Records contained in a dataset:
══════════

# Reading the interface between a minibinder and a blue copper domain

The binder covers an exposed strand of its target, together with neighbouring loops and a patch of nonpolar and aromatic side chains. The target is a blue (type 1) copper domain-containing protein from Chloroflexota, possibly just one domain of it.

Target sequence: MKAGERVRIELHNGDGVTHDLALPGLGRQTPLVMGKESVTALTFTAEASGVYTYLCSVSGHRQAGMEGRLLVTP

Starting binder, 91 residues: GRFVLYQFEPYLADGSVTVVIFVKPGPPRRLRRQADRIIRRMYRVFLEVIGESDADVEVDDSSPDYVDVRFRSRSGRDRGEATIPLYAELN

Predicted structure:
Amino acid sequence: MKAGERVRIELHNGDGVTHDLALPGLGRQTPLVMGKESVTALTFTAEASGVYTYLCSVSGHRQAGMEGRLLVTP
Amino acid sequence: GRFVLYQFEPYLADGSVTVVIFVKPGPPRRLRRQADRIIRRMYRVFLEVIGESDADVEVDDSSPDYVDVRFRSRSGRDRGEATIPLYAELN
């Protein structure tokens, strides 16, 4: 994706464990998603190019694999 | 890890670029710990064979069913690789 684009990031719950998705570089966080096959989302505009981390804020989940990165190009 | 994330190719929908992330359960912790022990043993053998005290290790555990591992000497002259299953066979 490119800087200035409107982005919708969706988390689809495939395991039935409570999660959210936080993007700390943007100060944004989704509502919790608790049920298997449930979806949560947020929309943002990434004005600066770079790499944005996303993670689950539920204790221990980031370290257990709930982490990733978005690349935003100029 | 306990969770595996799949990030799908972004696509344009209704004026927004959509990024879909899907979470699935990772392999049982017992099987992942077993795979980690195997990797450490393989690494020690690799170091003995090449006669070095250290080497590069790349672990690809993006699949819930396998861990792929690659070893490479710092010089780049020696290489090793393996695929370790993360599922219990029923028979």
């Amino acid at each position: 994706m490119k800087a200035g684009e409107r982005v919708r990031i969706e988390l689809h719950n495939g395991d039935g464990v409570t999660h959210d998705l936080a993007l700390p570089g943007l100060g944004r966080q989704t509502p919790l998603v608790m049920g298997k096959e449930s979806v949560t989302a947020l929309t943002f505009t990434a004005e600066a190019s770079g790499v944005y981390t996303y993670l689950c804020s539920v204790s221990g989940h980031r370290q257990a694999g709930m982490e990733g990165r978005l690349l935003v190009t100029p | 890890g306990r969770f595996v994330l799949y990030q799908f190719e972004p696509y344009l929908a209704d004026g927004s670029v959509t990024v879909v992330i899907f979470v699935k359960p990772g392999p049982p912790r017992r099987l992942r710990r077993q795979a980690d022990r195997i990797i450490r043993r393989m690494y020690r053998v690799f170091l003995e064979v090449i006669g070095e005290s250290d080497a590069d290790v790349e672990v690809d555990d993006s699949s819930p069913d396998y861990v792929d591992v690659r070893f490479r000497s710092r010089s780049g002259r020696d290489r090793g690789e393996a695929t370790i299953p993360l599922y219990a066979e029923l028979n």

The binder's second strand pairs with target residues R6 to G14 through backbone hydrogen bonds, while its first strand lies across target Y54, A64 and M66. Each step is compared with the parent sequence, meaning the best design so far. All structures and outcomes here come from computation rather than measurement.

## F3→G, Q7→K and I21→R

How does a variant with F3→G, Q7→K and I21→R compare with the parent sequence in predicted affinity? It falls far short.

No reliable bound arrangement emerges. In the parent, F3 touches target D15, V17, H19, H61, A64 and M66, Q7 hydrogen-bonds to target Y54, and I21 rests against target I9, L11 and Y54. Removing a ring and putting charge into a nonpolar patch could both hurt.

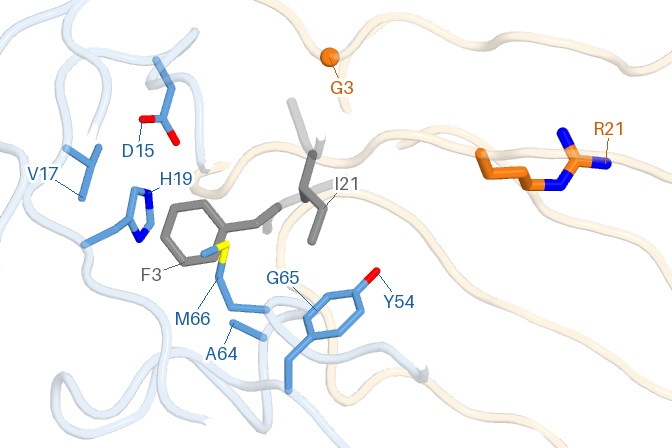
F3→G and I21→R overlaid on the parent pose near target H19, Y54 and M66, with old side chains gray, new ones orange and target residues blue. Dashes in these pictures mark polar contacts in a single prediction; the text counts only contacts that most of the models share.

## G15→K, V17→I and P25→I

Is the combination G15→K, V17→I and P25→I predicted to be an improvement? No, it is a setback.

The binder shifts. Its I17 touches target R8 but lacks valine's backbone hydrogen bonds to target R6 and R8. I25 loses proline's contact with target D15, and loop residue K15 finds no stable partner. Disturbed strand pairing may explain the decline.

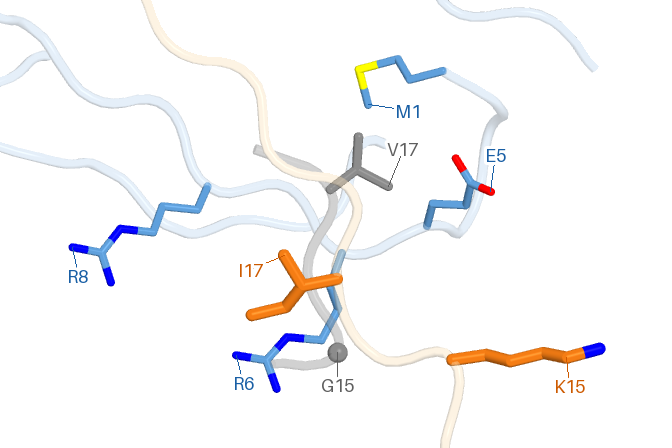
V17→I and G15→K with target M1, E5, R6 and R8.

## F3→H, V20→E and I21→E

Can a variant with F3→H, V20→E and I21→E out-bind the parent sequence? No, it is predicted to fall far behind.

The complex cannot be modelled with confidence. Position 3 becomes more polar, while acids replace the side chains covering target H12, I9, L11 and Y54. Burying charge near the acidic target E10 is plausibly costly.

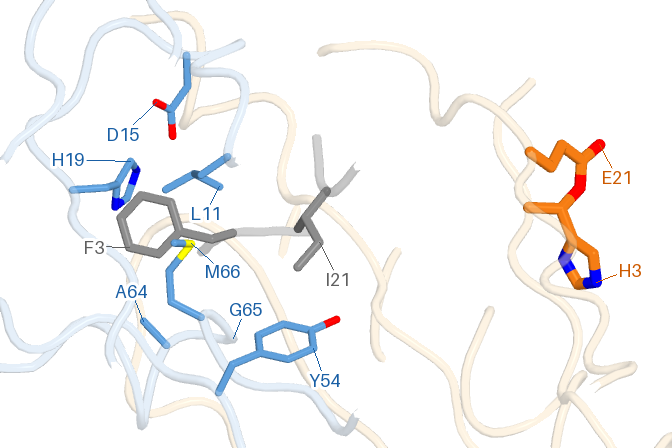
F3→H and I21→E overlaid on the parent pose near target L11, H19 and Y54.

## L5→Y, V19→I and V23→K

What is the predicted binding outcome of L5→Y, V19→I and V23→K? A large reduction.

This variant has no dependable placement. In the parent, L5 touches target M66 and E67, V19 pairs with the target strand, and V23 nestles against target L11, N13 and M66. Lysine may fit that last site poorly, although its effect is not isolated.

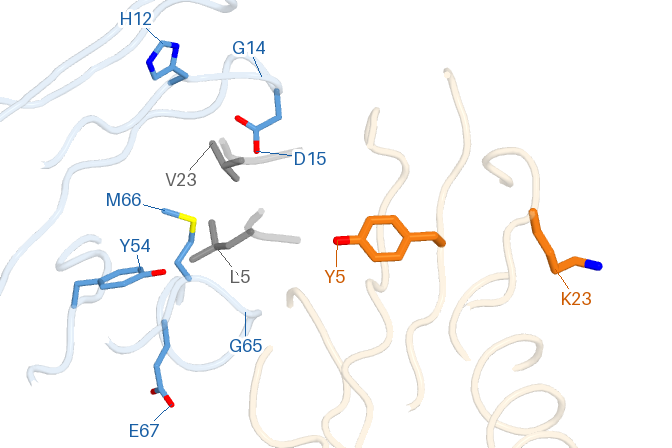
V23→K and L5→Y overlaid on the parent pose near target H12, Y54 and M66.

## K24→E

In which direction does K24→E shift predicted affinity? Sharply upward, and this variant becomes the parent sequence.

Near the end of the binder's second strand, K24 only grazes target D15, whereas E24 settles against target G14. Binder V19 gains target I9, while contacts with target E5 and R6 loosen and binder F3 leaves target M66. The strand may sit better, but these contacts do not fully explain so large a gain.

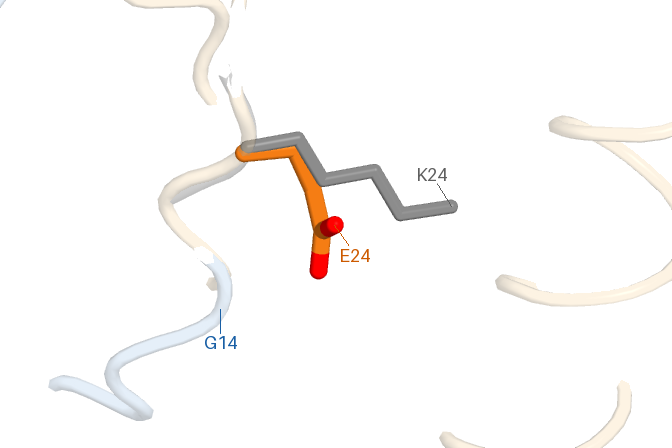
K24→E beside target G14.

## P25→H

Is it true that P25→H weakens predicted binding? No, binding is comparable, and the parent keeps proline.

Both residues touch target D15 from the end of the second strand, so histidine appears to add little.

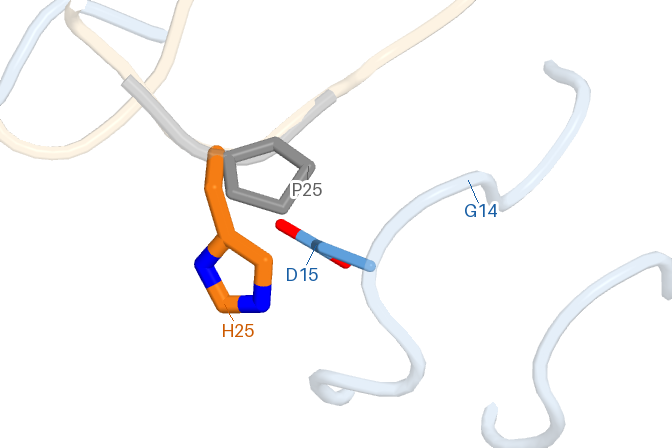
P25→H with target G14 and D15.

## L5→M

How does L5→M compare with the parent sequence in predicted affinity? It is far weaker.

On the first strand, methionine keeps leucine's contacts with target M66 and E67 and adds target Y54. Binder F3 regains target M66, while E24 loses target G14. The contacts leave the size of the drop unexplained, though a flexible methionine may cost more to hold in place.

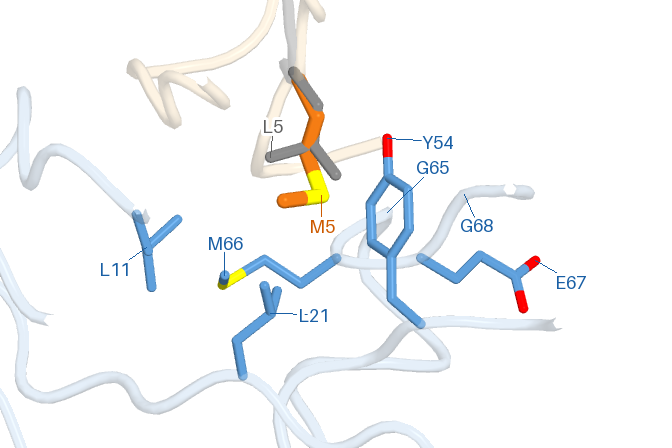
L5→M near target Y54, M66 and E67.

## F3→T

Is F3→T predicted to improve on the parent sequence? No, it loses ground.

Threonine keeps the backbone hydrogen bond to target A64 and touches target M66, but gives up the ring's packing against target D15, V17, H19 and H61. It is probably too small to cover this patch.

══════════

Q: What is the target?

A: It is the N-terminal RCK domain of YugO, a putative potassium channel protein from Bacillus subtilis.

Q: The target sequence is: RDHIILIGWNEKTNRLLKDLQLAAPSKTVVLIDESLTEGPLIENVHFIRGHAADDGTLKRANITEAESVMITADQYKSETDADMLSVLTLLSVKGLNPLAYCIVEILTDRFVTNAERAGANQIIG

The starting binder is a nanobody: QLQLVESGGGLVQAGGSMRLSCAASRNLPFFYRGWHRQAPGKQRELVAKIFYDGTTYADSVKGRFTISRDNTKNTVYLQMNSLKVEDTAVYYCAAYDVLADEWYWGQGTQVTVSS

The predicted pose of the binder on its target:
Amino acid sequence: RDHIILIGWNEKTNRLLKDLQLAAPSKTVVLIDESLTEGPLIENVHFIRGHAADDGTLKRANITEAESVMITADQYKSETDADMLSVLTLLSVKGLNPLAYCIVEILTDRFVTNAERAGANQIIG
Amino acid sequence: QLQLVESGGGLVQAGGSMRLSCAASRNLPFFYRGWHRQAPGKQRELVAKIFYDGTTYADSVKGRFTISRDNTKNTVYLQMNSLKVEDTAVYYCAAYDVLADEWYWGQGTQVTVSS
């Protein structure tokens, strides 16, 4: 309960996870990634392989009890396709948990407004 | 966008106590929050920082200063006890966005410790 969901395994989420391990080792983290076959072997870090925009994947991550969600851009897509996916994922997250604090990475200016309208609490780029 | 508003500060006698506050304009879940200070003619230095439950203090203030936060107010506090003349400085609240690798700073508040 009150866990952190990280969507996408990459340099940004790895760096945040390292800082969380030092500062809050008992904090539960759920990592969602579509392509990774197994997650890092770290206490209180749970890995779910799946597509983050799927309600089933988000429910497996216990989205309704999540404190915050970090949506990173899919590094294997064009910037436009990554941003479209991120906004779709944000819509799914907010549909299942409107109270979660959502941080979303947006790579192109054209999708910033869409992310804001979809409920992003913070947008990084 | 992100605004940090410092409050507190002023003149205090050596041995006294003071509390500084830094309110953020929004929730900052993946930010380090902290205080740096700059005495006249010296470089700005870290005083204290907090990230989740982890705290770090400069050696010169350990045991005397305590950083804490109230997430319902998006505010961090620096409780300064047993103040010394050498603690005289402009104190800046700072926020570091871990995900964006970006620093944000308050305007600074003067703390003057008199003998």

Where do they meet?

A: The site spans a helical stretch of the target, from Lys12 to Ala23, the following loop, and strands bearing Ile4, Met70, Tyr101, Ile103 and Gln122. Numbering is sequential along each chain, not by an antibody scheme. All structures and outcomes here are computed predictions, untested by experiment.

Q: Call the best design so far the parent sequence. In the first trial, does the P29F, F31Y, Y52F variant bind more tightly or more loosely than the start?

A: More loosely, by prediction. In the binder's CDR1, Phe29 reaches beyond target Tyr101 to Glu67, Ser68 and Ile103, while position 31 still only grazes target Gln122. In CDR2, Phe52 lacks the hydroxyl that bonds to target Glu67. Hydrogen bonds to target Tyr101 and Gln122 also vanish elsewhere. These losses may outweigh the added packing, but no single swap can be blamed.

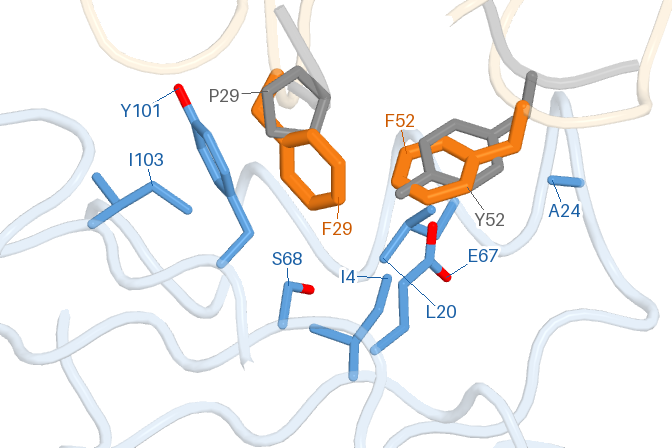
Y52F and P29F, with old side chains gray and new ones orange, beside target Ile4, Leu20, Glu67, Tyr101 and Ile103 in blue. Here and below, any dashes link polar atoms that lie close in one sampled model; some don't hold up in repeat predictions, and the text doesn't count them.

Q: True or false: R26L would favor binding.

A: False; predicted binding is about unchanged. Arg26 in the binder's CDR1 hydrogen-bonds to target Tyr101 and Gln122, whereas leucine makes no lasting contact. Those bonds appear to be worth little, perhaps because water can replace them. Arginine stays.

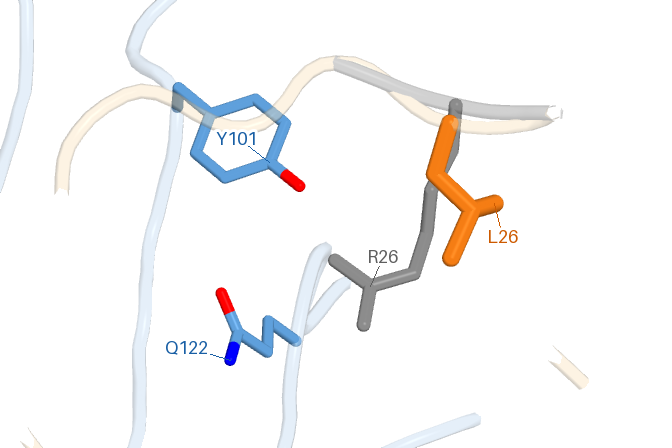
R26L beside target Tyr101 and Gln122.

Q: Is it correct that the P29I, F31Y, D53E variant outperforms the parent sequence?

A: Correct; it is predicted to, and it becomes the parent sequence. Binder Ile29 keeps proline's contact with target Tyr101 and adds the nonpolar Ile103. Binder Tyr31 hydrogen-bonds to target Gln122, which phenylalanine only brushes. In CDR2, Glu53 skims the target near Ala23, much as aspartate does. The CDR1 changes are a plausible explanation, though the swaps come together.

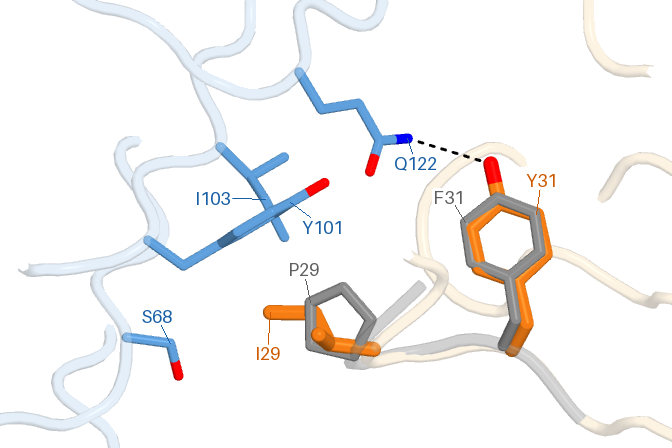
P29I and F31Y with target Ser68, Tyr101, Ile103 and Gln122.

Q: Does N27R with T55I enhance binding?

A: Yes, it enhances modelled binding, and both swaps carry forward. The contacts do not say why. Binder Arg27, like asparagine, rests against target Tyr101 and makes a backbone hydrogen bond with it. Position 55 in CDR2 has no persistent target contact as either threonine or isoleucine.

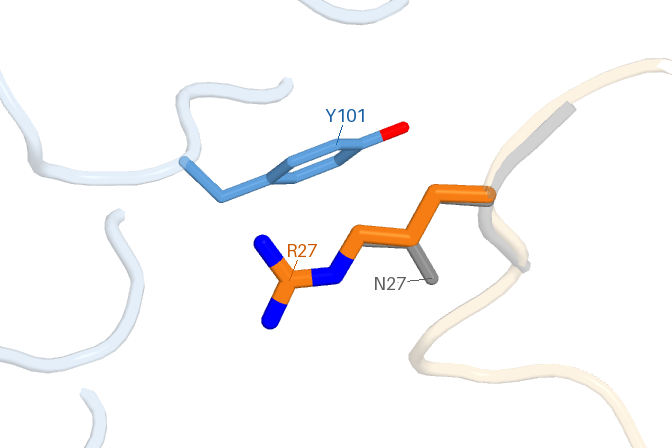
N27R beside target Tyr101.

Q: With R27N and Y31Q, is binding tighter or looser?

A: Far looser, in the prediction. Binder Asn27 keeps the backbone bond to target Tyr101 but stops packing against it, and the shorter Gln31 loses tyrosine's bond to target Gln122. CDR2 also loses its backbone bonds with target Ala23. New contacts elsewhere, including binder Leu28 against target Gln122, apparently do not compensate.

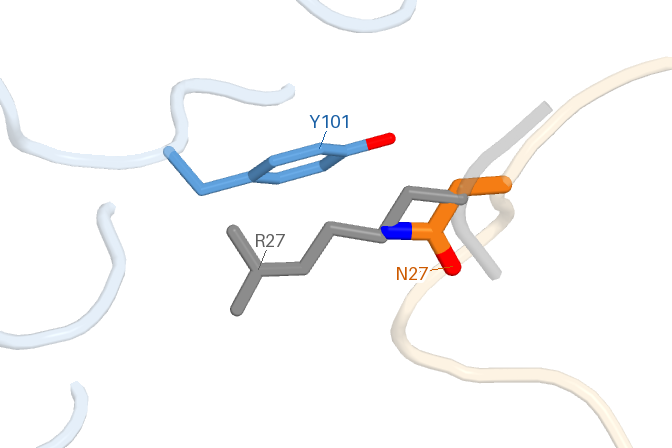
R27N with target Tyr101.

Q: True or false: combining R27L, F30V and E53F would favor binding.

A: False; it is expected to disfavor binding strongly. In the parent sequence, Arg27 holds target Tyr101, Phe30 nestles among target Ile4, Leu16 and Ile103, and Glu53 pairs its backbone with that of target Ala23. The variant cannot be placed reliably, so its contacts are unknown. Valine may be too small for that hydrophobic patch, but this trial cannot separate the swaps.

══════════

Prompt » When the word "which" shows up in a line of the entries, report that line.

Task result »
In which direction does K24→E shift predicted affinity? Sharply upward, and this variant becomes the parent sequence.
A: Correct; it is predicted to, and it becomes the parent sequence. Binder Ile29 keeps proline's contact with target Tyr101 and adds the nonpolar Ile103. Binder Tyr31 hydrogen-bonds to target Gln122, which phenylalanine only brushes. In CDR2, Glu53 skims the target near Ala23, much as aspartate does. The CDR1 changes are a plausible explanation, though the swaps come together.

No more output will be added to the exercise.